Personal information
- Full name: Oliver Edward Burford
- Born: 23 July 1980 (age 46) Lincoln, Lincolnshire, England
- Batting: Right-handed
- Role: Wicket-keeper

Domestic team information
- 1999–present: Lincolnshire

Career statistics
| Competition | List A |
| Matches | 8 |
| Runs scored | 123 |
| Batting average | 20.50 |
| 100s/50s | –/1 |
| Top score | 55 |
| Balls bowled | – |
| Wickets | – |
| Bowling average | – |
| 5 wickets in innings | – |
| 10 wickets in match | – |
| Best bowling | – |
| Catches/stumpings | 5/1 |
- Source: Cricinfo, 23 June 2011

= Oliver Burford =

English cricketer

Oliver Edward Burford (born 23 July 1980) is an English cricketer. Burfield is a right-handed batsman who fields as a wicket-keeper. He was born in Lincoln, Lincolnshire.

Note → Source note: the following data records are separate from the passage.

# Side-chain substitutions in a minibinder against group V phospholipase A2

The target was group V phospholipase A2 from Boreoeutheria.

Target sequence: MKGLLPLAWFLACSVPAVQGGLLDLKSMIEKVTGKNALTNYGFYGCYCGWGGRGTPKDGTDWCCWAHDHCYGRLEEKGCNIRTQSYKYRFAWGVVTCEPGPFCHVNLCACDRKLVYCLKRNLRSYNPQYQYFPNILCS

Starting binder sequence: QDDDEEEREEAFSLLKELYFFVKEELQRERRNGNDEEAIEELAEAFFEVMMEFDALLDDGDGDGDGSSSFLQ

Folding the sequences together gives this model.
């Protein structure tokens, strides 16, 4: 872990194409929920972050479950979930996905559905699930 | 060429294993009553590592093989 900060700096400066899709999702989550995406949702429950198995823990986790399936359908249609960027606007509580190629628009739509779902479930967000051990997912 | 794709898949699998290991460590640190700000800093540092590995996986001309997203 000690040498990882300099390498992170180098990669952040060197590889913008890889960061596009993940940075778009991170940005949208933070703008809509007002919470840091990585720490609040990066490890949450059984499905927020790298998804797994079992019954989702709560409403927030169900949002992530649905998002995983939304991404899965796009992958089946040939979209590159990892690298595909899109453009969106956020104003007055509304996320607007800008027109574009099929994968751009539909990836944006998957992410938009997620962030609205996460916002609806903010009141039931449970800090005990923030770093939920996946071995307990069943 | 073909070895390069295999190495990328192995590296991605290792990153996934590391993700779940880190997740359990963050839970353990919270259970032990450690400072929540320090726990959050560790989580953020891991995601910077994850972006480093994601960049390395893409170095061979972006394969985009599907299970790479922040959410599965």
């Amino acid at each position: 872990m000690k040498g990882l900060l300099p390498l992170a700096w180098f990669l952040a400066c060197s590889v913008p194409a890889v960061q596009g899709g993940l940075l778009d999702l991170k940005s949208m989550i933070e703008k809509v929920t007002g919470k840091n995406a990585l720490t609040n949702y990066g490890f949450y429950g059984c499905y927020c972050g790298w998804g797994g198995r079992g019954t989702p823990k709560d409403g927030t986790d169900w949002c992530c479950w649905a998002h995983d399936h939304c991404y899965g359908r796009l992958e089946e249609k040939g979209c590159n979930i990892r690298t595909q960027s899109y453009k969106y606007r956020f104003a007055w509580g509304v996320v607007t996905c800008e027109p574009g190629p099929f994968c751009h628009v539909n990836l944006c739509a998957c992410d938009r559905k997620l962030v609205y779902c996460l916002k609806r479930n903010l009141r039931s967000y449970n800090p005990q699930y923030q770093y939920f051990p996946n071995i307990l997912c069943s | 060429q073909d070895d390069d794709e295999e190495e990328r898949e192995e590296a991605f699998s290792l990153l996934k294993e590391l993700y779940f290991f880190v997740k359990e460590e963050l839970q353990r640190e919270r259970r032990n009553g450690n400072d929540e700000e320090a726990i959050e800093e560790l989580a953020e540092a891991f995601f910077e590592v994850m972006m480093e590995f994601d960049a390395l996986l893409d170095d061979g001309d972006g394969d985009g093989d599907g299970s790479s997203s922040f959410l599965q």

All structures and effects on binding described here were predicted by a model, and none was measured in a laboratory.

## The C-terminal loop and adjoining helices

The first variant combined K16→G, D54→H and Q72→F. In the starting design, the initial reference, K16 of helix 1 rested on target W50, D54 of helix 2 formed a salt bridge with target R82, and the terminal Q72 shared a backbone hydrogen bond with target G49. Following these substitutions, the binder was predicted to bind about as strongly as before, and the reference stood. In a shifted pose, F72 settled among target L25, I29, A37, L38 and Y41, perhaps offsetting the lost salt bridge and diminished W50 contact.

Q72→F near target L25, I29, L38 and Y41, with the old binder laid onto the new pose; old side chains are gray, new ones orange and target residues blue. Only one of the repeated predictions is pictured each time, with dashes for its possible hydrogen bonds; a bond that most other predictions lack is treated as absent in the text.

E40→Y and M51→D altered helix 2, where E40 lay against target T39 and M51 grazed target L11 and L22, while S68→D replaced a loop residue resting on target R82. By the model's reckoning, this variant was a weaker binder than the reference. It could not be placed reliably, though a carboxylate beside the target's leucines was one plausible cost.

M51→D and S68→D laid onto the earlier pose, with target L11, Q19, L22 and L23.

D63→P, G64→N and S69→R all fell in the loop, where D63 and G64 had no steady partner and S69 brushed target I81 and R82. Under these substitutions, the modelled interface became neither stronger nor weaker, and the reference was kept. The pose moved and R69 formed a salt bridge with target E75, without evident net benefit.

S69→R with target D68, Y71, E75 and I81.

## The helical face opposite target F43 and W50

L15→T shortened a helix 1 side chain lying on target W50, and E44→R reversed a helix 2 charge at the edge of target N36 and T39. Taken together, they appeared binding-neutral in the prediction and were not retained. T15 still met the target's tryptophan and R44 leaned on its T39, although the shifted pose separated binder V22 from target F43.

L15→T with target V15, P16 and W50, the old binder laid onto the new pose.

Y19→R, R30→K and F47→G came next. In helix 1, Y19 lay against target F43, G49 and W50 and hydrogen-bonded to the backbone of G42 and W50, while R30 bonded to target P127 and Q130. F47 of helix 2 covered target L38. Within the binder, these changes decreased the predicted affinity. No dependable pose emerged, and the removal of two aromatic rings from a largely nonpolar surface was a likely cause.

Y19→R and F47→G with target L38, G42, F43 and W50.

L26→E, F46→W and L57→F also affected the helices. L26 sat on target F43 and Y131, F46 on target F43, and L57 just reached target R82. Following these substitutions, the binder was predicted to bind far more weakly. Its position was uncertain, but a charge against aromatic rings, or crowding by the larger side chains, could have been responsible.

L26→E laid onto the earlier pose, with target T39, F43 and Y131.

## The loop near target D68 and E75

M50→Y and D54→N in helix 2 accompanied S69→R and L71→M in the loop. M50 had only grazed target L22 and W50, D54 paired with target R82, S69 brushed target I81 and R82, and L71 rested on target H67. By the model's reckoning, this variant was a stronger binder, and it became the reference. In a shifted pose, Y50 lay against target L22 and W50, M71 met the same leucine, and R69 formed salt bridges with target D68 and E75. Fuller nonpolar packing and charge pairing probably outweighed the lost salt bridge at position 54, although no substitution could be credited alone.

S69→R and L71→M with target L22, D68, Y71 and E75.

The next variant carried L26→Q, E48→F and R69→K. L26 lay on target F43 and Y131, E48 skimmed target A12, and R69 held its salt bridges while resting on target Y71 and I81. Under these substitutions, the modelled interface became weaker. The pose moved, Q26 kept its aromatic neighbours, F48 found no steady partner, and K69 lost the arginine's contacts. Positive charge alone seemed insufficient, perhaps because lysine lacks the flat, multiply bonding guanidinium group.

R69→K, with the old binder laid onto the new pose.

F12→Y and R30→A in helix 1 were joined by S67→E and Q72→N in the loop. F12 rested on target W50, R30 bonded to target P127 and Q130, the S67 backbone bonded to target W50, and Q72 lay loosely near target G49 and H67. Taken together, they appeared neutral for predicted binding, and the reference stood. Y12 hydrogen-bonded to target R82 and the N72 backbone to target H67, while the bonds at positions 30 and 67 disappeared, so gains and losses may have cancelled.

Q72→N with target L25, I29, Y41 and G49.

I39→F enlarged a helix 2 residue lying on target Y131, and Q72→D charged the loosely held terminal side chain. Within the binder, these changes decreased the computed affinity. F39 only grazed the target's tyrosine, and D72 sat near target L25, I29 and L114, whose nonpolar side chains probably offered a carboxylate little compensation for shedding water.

Burford made his debut for Lincolnshire in the 1999 Minor Counties Championship against Cambridgeshire. Burford has played Minor counties cricket for Lincolnshire from 1999 to present, which included 65 Minor Counties Championship matches and 39 MCCA Knockout Trophy matches. He made his List A debut against Suffolk in the 2001 Cheltenham & Gloucester Trophy. He played 7 further List A matches for Lincolnshire, the last coming against Glamorgan in the 2004 Cheltenham & Gloucester Trophy. In his 8 matches, he scored 123 runs at an average of 20.50. He scored a half century against the Surrey Cricket Board in the 2002 Cheltenham & Gloucester Trophy. Behind the stumps, Burford took 5 catches and made a single stumping.

He has previously played Second XI cricket for the Nottinghamshire and Gloucestershire Second XI's.